After the wedding, John tells us that Jesus and his disciples went to Jerusalem for Passover. While visiting and worshiping in the temple, Jesus drove the merchants out of the temple.

What is John telling us in these stories? I think it goes something like this: Jesus is unique. (John lets the reader in on a secret in the first few verses of the book: Jesus is divine!) John the Baptist also affirmed this uniqueness by pointing out that Jesus stood in a special relationship with God. Other people began to understand that there was something unique about Jesus by virtue of his turning water into wine at the wedding. A different aspect of Jesus and his ministry is then revealed in his repudiation of the official religion of Judaism. (His display of anger was pointed directly at the religious and secular hierarchy [they were one and the same], who profited from the transactions. By driving out the merchants, Jesus was implying that he wanted to drive out those in authority over the temple and religious matters.) John reports that while in Jerusalem many people began to believe in Jesus. As a result of these things, controversy began over Jesus. Some were for him, some were against.

John then gives us the story about Nicodemus coming to Jesus after dark. John presents Nicodemus in a positive way: he is trying to figure out who this Jesus is.
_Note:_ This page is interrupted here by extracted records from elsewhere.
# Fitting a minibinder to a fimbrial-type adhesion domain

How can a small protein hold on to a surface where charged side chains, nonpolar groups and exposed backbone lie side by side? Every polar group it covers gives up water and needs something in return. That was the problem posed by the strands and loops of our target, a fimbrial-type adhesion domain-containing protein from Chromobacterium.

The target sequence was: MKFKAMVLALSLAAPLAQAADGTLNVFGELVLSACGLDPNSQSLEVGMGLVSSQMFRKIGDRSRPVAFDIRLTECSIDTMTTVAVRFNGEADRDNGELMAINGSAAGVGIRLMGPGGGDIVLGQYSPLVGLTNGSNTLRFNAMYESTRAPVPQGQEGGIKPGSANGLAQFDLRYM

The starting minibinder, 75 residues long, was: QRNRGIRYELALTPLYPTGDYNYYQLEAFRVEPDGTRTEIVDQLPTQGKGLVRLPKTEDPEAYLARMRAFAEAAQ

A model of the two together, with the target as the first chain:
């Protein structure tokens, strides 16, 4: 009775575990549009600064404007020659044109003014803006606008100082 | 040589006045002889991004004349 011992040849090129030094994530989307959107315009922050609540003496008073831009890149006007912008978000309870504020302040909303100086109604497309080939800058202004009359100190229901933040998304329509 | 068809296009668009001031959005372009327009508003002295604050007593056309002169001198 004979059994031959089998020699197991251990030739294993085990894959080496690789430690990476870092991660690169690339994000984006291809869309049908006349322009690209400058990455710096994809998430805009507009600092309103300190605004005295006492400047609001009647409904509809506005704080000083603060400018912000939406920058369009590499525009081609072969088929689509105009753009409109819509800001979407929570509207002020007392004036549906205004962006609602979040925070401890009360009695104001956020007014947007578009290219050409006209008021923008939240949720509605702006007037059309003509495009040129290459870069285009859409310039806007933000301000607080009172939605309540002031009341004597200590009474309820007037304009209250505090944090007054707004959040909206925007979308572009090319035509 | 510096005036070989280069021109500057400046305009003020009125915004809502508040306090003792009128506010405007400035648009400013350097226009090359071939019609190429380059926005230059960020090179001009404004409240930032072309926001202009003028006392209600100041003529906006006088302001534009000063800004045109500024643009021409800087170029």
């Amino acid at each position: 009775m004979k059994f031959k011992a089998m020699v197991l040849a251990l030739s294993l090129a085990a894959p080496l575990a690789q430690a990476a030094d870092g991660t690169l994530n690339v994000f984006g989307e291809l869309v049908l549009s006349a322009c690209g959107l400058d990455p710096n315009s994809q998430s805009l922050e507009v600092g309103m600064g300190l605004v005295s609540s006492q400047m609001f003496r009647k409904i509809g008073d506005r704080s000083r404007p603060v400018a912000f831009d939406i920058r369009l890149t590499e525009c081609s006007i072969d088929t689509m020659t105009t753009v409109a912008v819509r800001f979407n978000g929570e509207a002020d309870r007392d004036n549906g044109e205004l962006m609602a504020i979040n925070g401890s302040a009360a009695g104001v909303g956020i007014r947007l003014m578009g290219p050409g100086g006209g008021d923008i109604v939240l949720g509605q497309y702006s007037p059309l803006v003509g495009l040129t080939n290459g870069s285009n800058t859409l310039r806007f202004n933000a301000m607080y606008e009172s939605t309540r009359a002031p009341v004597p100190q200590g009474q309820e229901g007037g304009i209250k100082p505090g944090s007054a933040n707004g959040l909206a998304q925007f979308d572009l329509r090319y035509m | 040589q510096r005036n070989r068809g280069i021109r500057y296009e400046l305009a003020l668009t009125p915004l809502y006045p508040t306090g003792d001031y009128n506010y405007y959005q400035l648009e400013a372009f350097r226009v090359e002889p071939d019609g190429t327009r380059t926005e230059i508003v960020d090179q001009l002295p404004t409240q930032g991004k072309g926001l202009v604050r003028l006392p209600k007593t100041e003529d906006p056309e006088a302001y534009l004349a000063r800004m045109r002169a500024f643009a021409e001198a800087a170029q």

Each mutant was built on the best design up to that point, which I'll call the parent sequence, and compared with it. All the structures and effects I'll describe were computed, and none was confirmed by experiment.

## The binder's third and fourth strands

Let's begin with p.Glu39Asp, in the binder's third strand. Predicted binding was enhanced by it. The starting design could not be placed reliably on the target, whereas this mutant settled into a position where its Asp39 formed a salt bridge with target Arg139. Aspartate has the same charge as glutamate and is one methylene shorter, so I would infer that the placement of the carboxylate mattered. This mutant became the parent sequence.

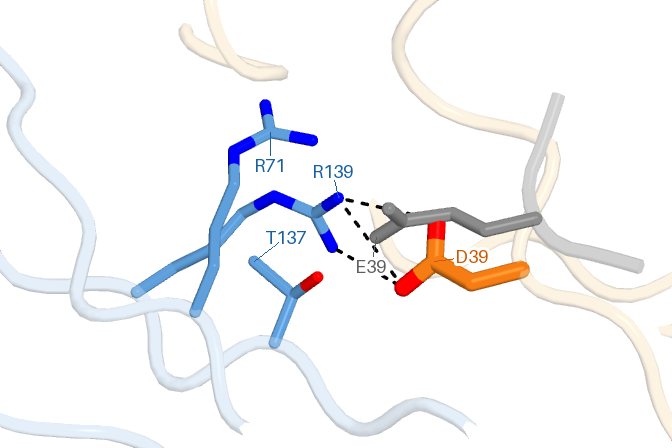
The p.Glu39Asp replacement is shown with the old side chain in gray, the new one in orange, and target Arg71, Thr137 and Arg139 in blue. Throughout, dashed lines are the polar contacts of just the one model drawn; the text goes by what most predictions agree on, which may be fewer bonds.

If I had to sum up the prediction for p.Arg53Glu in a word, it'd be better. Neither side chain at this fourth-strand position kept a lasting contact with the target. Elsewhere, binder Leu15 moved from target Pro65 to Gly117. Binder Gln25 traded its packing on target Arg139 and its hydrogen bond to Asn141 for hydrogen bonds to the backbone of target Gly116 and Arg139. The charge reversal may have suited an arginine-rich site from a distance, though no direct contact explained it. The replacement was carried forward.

On the one hand, his activities before coming to Jerusalem were probably generally understood in a positive way. On the other hand, his recent actions in the Temple brought out a side to Jesus' mission that many did not approve of, especially those in authority. Nicodemus wanted more information directly from Jesus in order to better understand what Jesus was up to.

In this story John is emphasizing the radical nature of the entrance requirements of Kingdom of God as presented by Jesus. The commonly held Jewish belief that physical birth into the nation of Israel would result in participation in the Kingdom blessings was being challenged by Jesus' teachings that belief in God's promises and a life lived in obedience to God because of those promises was the key to entrance into the Kingdom of God.

The lessons for this Sunday thus emphasize the grace of God. It doesn't matter if we are Gentile or Jew, rich or poor, meritorious or undeserving, it is our belief in the promises of God that make all the difference.